I think that's a very good way of putting it actually. If you strip away all the hearts, flowers and 'love' aspect of marriage, it's fundamentally a rolling contract (to borrow a business term) which everyone adheres to voluntarily unless there is some kind of breach of that contract or one party wants it to end. Marriages where it is assumed that, however bad it gets, everyone will stick around regardless leads to, at best, complacency and, at worst, contempt.

Agree with this so much I may embroider it on a cushion.

jessjessjess · 18/06/2013 19:46

Thanks for your responses - I think I sounded more black and white than I feel. I don't doubt my DH's integrity, it just makes me uncomfortable when anyone suggests marriage is forever no matter what. Which is obviously not what he actually said, but my 'stuff' talking.

ofmiceandmen I would and have stuck with him through tough times, but I wouldn't stick with him no matter what (and by that I mean if he abused me, for example).
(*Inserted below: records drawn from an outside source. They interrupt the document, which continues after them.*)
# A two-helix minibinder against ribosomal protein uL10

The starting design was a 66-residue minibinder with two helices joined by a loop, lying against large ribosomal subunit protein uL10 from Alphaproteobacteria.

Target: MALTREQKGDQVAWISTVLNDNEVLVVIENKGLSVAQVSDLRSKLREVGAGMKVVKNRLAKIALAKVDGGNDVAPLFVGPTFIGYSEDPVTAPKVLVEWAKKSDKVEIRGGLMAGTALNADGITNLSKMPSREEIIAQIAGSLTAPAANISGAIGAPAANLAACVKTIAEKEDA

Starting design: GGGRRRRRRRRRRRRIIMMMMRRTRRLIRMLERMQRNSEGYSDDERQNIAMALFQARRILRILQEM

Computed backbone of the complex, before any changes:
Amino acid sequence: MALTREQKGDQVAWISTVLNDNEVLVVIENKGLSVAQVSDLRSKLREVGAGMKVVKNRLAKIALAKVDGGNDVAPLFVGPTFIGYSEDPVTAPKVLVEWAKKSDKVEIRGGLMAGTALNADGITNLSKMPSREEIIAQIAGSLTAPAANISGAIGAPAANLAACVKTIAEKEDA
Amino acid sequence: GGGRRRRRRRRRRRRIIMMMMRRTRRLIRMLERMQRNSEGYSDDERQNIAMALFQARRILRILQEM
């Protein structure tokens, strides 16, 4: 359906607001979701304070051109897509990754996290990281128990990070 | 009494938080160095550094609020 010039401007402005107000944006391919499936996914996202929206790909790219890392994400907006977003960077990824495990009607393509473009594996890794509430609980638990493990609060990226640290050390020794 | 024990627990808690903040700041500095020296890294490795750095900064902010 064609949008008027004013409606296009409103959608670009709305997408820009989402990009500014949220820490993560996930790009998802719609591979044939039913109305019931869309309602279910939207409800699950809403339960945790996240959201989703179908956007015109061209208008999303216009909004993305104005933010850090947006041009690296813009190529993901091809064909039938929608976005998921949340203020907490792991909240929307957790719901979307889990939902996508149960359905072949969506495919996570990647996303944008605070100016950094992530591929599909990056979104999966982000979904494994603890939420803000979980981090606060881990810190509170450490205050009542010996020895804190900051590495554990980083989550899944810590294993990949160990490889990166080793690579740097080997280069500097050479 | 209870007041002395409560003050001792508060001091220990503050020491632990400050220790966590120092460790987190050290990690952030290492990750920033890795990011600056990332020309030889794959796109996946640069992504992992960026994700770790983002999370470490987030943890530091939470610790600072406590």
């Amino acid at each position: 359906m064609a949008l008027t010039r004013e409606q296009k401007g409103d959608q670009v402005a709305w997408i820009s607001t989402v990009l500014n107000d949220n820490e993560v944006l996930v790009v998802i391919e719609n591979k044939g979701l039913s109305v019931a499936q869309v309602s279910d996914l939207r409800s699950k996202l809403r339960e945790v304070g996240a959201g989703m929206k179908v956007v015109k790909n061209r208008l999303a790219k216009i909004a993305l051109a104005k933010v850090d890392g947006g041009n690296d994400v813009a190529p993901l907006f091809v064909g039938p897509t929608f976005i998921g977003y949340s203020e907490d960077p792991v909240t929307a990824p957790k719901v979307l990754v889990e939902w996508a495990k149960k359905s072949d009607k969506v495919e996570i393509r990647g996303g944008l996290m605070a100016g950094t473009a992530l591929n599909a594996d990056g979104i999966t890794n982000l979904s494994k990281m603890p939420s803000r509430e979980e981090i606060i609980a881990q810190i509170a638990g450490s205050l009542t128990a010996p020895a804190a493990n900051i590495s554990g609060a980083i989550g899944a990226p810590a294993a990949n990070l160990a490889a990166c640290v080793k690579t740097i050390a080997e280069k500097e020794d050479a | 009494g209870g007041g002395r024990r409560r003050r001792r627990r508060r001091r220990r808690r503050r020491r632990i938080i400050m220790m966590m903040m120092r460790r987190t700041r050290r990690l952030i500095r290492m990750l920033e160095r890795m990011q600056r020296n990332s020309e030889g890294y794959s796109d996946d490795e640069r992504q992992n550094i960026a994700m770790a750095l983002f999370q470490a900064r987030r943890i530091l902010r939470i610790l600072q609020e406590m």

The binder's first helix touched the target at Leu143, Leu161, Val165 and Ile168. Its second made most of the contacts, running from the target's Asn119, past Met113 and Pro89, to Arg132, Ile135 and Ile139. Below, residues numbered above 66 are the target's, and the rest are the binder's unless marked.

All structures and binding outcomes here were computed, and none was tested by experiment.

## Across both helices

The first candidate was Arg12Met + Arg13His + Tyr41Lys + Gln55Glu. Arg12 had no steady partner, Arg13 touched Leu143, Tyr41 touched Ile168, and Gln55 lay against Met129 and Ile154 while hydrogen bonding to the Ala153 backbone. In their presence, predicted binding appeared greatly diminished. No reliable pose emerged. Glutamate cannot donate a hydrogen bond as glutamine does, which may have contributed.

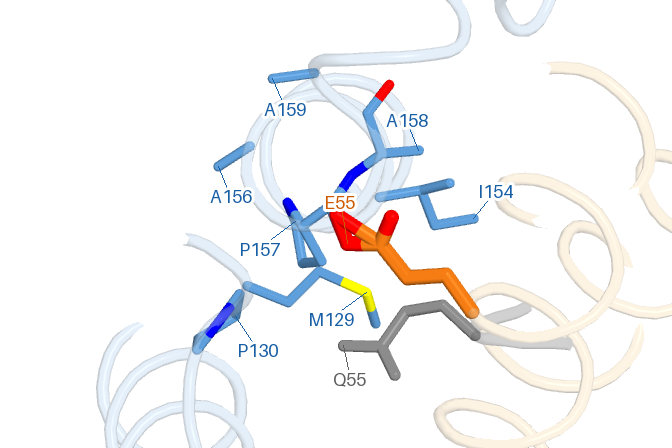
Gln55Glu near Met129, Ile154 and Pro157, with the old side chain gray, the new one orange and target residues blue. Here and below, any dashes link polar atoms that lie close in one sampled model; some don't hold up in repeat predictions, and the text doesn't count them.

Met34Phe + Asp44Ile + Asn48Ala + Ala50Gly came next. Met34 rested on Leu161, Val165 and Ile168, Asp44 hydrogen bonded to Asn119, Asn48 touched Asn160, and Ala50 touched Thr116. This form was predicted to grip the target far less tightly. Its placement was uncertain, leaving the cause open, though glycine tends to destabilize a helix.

CogitoErgoSometimes thanks for your post, that's exactly what I was trying to say.

OP posts:
JamieandtheMagicTorch · 18/06/2013 20:52

Great post Dahlen

That is how I see it, OP.

AMumInScotland · 18/06/2013 21:24

I think the "no matter what" is only meant to cover "whatever random shit life throws at us" and not "whatever random shit he does"

I think cogito's description is spot on - the promises aren't to be viewed separately, the whole business is an agreement between the two of you. But the default position is that you try to honour all of the contract, and that includes riding out the less-fun parts, not just giving up on the whole thing when there are the occasional "sickness", "poorer" and "worse" bits.

But that doesn't mean putting up with it when your spouse isn't making any effort to love/honour/etc or is being abusive. It was never meant to incude that.